*WHAT YOU WILL DO:*
Look through the entries below, please, and copy every line with the word "sporulation".

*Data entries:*
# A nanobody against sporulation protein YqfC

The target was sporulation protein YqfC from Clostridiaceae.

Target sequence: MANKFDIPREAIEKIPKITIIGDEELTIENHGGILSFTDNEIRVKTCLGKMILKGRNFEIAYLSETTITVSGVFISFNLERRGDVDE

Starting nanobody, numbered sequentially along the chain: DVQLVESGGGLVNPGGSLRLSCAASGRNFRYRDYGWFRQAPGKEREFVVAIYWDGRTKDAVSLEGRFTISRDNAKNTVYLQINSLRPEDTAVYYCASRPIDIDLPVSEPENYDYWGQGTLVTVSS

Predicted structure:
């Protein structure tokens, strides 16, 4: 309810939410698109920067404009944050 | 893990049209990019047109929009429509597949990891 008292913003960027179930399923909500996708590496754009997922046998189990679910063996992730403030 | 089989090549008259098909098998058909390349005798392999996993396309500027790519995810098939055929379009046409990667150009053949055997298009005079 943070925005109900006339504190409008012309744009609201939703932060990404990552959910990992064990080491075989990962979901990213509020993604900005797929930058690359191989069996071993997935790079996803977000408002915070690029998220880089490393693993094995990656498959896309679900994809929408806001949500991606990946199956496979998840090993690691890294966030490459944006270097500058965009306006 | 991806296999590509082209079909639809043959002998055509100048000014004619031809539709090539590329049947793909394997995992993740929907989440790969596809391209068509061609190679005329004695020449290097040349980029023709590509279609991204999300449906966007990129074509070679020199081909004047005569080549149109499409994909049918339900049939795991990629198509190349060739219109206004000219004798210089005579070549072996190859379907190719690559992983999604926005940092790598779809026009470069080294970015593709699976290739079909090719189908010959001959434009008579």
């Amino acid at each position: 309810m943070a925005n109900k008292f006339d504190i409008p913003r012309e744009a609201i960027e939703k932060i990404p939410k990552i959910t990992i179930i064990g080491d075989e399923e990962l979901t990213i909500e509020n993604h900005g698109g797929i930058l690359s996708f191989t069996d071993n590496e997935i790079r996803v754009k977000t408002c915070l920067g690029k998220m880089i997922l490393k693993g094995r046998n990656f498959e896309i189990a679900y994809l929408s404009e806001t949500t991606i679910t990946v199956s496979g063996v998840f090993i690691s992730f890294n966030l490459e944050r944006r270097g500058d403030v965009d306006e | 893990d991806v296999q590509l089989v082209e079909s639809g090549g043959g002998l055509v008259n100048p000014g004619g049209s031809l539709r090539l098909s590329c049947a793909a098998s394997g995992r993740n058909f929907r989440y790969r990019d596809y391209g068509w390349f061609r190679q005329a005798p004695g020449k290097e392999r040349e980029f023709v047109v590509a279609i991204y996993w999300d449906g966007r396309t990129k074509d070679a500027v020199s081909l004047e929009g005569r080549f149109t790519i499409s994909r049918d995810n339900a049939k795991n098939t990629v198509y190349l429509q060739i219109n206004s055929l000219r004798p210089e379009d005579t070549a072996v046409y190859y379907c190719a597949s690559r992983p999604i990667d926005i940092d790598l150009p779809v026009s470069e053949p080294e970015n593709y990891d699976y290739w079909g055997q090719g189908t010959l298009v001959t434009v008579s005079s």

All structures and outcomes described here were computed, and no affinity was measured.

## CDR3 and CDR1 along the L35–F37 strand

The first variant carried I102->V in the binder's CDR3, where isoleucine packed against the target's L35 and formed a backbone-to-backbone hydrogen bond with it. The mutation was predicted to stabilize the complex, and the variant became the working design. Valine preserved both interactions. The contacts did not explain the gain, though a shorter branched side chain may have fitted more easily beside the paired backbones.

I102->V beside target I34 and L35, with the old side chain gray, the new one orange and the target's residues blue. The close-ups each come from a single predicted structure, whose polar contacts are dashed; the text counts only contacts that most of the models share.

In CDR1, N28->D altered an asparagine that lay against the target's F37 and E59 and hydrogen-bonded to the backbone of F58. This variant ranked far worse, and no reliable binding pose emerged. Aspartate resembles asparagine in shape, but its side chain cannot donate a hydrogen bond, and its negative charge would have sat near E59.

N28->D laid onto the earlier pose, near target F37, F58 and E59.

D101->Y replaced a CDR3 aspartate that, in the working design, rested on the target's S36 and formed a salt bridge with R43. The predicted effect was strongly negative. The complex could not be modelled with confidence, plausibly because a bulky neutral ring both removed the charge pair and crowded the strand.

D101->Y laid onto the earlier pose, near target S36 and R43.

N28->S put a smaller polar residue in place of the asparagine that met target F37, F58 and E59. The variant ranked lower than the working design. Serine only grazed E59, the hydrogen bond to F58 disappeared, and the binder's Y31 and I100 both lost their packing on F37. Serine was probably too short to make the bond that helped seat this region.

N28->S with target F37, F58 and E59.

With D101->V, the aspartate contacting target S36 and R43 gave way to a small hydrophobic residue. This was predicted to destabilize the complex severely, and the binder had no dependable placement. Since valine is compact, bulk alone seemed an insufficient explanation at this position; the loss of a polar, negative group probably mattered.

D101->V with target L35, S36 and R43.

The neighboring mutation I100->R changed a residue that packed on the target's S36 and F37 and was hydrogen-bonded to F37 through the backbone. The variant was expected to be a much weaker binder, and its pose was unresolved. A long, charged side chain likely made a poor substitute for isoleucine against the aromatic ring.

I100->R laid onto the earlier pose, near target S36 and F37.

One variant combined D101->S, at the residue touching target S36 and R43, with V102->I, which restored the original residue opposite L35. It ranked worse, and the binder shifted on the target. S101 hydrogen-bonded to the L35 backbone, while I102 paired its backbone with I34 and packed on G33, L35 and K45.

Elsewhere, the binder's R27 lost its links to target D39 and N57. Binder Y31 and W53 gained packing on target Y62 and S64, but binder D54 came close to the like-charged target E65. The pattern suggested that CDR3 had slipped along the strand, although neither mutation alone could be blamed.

*SOLUTION FOR THIS PROBLEM:*
# A nanobody against sporulation protein YqfC
The target was sporulation protein YqfC from Clostridiaceae.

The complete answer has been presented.